Paul, who works with Lee, Richard and Suki in both the Comedy Store Players and Paul Merton’s Impro Chums, loved rehearsing for the show.

“It’s great to have no rehearsals, lighting design or costume fittings. Of course, it’s fantastic not to have to learn any lines.

“We go to Edinburgh every year with no preparation apart from turning up sober! Sometimes we have to borrow a pen and paper from the barman to write down the order of the improv games.”

But Out of My Head is a great opportunity to refine material.

“Here you get the chance to create a show over a sustained period of rehearsal – and that’s wonderful. This is about the art of creation over a good while rather merely saying the first thing that comes into your head. We have the opportunity and the time to fit together all the pieces of the jigsaw puzzle and throw out lines that will never be said again.”

Audiences can look forward to stand-up, sketches, music, magic, variety and dancing girls; although two of them aren’t girls.

“It’s about taking the plunge and devising a show that is fully scripted. It has interaction with the audience and a few things that will startle people,” says the comedian, who also enjoyed a highly successful second career as a travel documentary presenter on such memorable series as Paul Merton in China, Paul Merton in India, Paul Merton in Europe and Paul Merton’s Adventures.

“Working on a tour that starts off as a mere jotting on the back of a fag packet and develops into a spectacular show is a sheer joy!”

Paul relishes his connection with a live audience.

“It’s so inspiring. You just ride the wave of laughter; then you might come up with something equally funny. Ralph Richardson used to talk about pushing a huge ball up a hill to the point where it suddenly gains momentum and starts rolling down the other side. That’s what live comedy is like. The only snag is you have to do it while trying to look completely relaxed.”

His Comedy Store Players shows feed into everything else, says Paul.

“When Have I Got News For You comes around I don’t think ‘oh no, I’m a bit rusty’. Doing The Comedy Store Players every Sunday, you’re match fit all the time.

“It’s a performance muscle.

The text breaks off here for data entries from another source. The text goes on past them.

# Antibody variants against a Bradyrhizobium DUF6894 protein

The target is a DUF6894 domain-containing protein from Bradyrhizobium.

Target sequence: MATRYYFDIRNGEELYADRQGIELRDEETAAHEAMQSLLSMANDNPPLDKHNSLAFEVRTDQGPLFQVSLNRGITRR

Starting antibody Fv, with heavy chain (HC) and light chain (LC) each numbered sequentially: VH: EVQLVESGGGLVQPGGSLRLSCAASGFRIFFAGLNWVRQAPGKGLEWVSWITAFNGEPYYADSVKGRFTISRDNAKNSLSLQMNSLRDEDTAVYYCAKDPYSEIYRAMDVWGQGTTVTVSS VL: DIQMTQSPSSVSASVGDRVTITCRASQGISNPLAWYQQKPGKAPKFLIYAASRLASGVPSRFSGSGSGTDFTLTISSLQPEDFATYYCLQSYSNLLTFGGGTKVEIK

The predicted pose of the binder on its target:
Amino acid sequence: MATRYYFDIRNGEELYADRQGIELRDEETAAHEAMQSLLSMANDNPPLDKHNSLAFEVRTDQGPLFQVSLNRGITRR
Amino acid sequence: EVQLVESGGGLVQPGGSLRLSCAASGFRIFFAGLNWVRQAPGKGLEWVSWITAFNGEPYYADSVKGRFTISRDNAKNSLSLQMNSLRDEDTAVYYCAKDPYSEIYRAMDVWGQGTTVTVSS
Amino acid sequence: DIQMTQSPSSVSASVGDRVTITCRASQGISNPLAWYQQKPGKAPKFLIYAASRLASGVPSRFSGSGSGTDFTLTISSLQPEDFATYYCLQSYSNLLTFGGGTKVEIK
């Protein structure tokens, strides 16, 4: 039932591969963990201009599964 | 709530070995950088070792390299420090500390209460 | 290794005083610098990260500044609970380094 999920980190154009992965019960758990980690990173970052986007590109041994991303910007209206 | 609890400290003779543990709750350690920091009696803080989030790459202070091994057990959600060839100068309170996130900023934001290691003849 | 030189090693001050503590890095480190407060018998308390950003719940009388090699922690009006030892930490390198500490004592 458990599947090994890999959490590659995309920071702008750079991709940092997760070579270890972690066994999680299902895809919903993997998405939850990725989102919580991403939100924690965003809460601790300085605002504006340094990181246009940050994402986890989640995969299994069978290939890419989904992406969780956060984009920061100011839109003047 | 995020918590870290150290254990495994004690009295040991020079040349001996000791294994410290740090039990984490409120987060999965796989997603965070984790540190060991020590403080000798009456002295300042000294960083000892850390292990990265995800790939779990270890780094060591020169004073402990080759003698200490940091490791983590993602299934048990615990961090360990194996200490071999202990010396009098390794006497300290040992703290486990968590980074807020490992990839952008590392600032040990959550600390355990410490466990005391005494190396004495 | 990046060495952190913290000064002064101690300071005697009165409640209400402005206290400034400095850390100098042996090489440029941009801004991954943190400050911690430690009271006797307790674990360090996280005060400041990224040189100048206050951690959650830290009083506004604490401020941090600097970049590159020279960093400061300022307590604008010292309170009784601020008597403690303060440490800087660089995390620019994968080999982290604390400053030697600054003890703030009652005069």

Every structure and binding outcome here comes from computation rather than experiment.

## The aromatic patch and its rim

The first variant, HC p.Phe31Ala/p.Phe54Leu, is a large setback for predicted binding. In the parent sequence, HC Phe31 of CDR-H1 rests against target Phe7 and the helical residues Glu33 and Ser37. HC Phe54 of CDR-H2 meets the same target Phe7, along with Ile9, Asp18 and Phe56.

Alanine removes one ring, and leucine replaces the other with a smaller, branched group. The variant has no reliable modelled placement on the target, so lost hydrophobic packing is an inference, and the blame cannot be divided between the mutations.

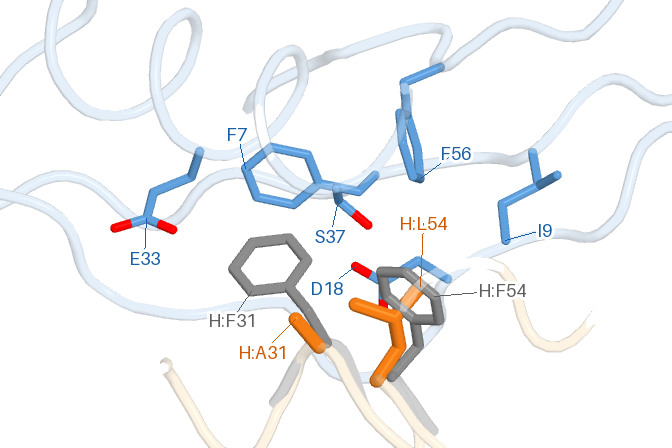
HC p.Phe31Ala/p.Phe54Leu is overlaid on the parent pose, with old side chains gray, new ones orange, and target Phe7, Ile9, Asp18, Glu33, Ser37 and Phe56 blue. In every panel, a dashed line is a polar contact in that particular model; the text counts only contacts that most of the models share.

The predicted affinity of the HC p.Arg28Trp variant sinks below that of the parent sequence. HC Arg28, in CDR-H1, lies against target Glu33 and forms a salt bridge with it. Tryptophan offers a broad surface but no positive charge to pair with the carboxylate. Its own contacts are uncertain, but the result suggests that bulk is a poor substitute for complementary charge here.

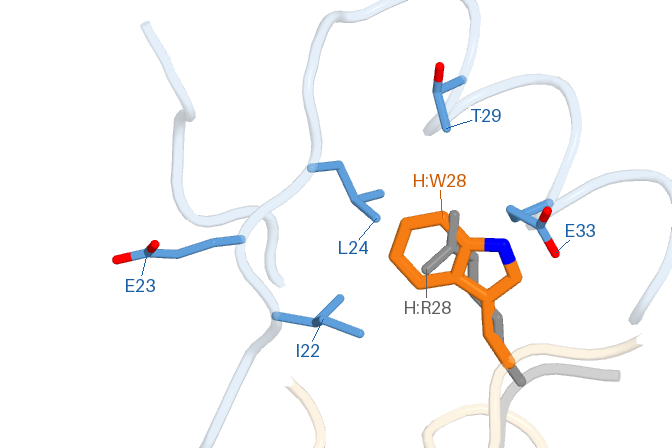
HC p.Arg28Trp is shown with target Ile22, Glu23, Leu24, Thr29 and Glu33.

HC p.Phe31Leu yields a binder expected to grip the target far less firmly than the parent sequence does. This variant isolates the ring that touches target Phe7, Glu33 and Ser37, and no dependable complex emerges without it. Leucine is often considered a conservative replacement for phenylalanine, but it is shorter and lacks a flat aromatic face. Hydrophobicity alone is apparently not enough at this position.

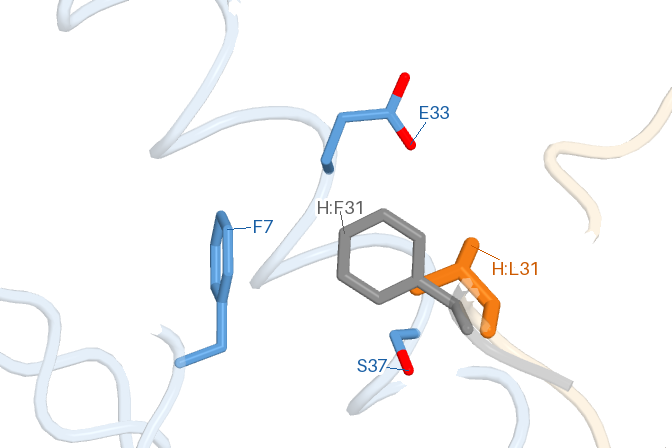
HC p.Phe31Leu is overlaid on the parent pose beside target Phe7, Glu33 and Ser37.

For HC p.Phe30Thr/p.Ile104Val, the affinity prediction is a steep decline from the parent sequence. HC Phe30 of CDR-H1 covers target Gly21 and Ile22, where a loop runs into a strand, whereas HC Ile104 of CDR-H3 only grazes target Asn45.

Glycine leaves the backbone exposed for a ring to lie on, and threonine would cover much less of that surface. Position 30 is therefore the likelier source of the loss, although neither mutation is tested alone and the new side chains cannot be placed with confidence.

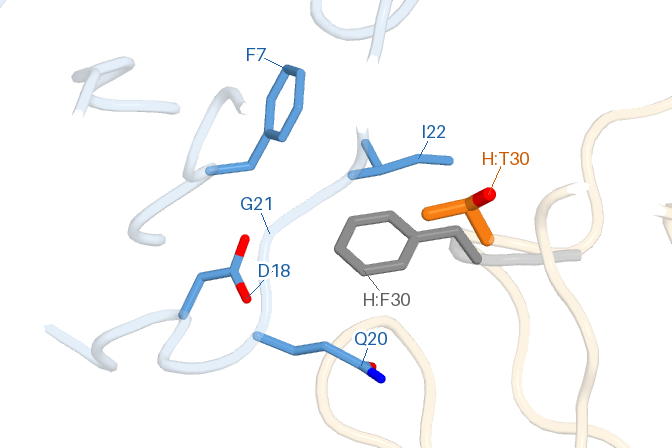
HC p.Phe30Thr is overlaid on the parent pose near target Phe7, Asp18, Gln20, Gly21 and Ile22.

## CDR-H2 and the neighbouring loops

If it’s not getting flexed, it gets flabby. That’s why people who haven’t been onstage for a while struggle when they go back to the theatre because it’s a completely different discipline.”

That doesn’t mean he’ll be leaving the hit BBC show, which started its 43rd series this month, any time soon.

“It’s been great. The first programme of the new series got 5.7million viewers; that’s an astonishing figure for a show that’s been running this long.

“If a new show opened up with those figures it would be hailed as the TV sensation of the moment, so it’s great to still draw that loyalty from an audience that obviously really love the show. In a way it’s humbling to be part of it.

Paul Merton Out of my head is at the Ipswich Regent this Monday.